SLC39A13 Gene Knockout Cell Lines are genetically engineered models that specifically lack the SLC39A13 gene, which encodes for a member of the solute carrier family of transporters. This gene is implicated in the uptake of essential metal ions, particularly zinc, which plays a pivotal role in various biological processes including enzymatic activity, gene expression, and cellular signaling. The SLC39A13 knockout system functions by utilizing CRISPR/Cas9 technology, which allows precise editing of the genome to delete this gene, thus enabling researchers to investigate the consequences of its loss on cellular physiology and pathology.

The key function of these cell lines is to facilitate the study of the impact of SLC39A13 deficiency on zinc homeostasis and related cellular processes. By leveraging these knockout models, scientists can explore mechanisms of disease, particularly those associated with metal ion dysregulation, such as neurodegenerative diseases, cancer, and metabolic disorders. In clinical research, understanding the role of SLC39A13 may reveal novel therapeutic targets, particularly in conditions where zinc metabolism is altered.

The unique advantages of SLC39A13 Gene Knockout Cell Lines lie in their specificity and reliability. Unlike other methods of gene inhibition, such as RNA interference, knockout models provide a complete ablation of gene expression, allowing for a clearer interpretation of phenotypic changes. This specificity is essential for robust studies in functional genomics and drug discovery.
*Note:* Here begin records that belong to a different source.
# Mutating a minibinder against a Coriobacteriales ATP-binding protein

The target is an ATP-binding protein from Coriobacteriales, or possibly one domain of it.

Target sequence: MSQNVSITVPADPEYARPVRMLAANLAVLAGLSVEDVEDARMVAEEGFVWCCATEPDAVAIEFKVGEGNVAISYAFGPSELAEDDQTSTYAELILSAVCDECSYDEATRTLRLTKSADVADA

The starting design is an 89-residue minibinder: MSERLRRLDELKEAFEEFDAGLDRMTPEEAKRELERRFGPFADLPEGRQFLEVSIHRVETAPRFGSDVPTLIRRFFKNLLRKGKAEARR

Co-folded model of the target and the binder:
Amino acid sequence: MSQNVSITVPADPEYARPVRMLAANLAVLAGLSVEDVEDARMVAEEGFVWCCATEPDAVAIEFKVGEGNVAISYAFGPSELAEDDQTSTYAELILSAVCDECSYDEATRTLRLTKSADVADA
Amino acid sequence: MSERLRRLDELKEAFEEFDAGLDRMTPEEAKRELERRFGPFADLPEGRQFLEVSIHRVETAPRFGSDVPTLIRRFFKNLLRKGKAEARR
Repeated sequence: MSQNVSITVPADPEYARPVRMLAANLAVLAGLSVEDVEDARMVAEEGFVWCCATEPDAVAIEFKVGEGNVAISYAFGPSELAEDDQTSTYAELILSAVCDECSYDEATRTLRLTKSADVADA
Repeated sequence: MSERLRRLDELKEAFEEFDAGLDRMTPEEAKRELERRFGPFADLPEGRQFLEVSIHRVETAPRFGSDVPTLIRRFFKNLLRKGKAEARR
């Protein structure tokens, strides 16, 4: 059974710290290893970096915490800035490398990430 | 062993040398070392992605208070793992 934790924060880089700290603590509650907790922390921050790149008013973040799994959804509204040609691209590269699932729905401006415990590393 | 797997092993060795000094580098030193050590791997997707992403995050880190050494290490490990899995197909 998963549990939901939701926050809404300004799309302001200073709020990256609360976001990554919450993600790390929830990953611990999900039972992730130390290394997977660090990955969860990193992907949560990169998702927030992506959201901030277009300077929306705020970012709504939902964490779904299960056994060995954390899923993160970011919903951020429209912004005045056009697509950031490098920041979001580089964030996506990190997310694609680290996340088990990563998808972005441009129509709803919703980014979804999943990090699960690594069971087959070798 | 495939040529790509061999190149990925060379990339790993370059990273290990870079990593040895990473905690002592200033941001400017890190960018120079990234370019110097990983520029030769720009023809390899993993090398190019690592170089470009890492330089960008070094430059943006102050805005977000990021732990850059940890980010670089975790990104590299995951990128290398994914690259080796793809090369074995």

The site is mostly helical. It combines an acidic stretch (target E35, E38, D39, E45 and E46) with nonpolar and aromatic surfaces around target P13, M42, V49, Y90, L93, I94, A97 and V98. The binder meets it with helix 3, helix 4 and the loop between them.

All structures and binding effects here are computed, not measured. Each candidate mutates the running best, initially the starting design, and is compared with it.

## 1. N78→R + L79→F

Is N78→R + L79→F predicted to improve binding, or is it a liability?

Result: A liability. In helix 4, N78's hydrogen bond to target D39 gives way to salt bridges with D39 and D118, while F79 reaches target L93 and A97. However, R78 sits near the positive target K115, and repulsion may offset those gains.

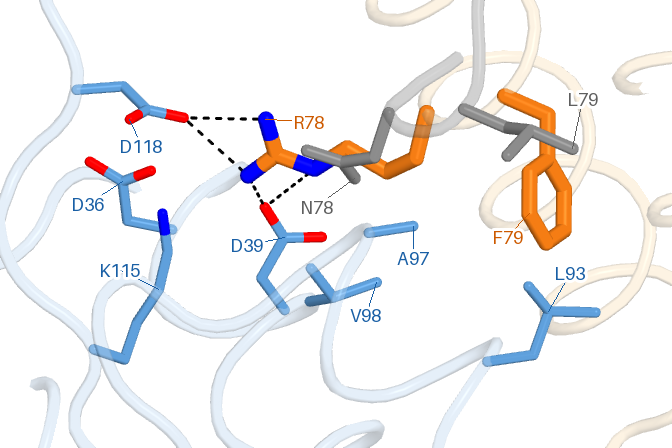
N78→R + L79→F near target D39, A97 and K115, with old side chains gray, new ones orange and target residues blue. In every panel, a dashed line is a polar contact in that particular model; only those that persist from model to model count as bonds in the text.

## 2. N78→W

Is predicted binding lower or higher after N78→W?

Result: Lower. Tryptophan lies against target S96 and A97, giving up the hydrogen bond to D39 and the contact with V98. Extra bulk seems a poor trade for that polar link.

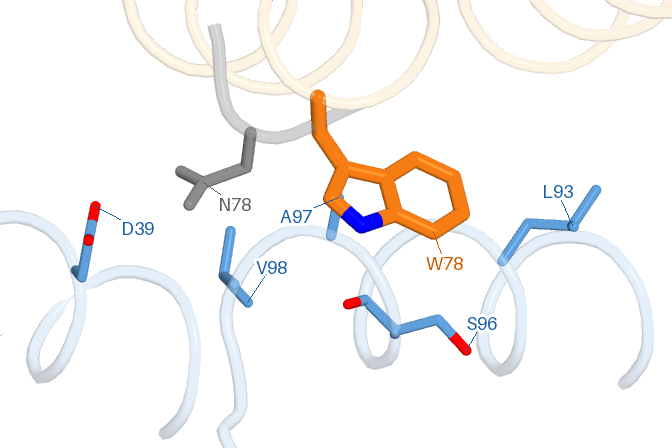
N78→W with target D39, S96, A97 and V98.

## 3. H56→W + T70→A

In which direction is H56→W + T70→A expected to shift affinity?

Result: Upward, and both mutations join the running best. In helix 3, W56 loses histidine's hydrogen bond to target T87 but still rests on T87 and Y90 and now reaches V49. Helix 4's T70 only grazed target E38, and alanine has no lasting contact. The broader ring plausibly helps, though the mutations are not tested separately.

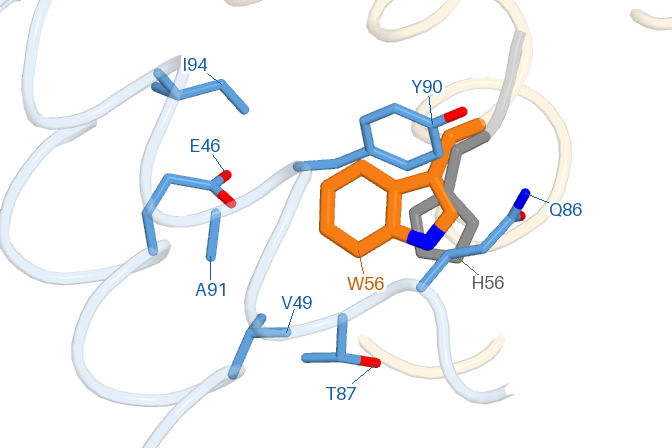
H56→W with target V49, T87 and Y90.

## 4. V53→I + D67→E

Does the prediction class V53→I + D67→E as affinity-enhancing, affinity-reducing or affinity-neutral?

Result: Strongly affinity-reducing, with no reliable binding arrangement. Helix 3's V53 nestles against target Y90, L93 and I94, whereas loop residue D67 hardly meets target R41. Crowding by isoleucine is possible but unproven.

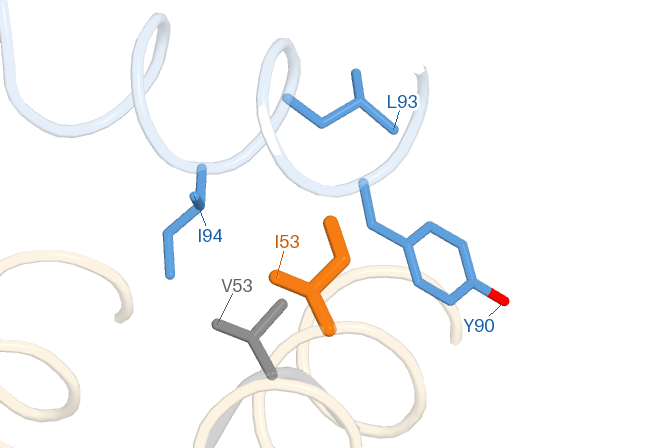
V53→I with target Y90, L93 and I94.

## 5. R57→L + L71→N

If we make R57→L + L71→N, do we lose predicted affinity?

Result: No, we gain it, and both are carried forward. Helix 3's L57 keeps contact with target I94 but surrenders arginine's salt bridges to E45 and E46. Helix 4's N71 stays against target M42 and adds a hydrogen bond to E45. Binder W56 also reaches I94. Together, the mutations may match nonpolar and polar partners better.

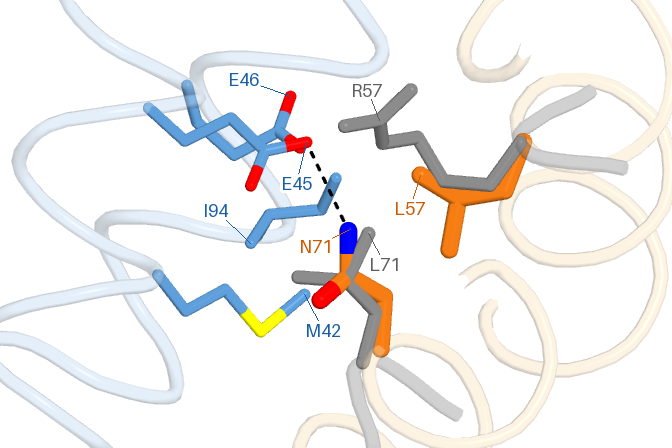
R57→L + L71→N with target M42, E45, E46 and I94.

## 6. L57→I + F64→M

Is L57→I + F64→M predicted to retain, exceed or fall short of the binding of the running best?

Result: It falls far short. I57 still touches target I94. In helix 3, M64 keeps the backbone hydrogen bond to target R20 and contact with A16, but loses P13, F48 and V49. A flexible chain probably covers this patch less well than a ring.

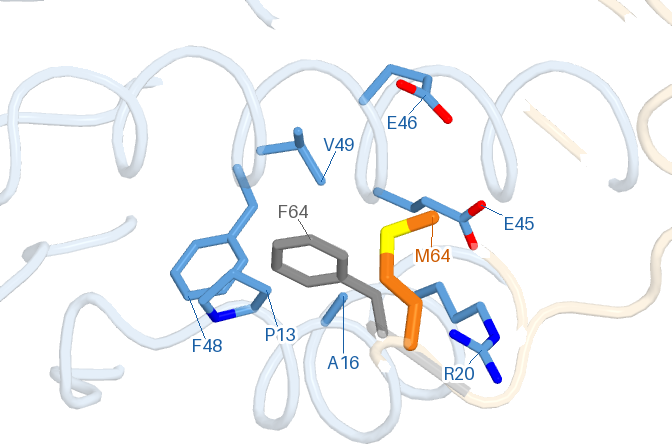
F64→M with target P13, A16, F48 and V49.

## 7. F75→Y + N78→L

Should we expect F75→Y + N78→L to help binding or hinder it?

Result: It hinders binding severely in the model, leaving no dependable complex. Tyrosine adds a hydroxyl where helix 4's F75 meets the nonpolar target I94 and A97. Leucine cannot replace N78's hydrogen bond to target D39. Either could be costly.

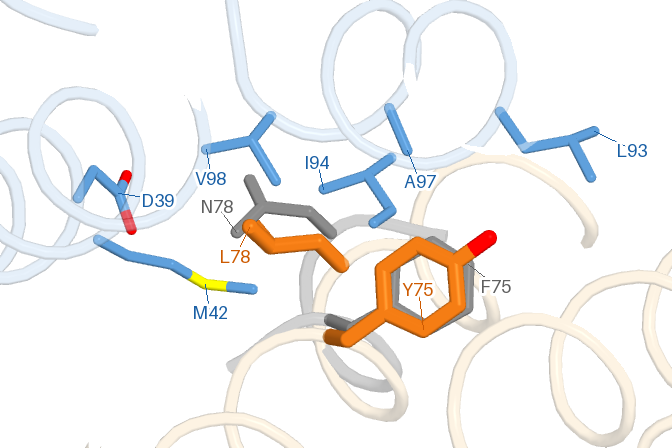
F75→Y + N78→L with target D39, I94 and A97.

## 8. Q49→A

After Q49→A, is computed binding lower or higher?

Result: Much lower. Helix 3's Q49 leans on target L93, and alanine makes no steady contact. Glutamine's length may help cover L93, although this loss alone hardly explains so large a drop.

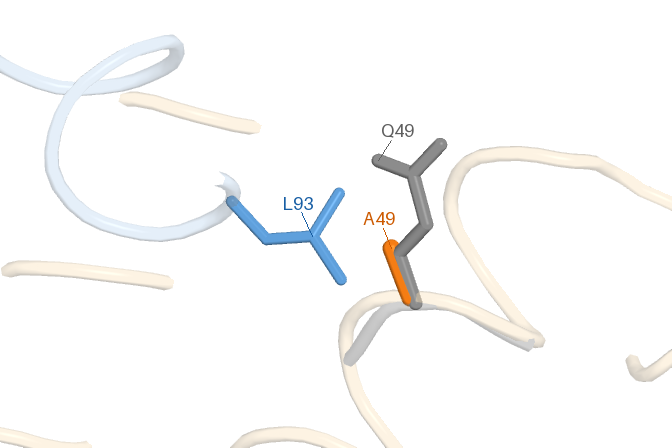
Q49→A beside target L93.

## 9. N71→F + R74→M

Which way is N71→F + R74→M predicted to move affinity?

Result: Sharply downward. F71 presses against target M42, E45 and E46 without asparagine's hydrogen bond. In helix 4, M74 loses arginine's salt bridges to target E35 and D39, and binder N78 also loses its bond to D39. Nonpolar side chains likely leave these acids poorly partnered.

These cell lines are vital for researchers aiming to elucidate the role of zinc transporters in human health and disease, presenting a valuable tool in both academic and industrial laboratories.

Our commitment to cutting-edge genetic engineering and a deep understanding of cellular biology are hallmarks of our company's expertise, making our SLC39A13 Gene Knockout Cell Lines an unrivaled asset for those at the forefront of biomedical research.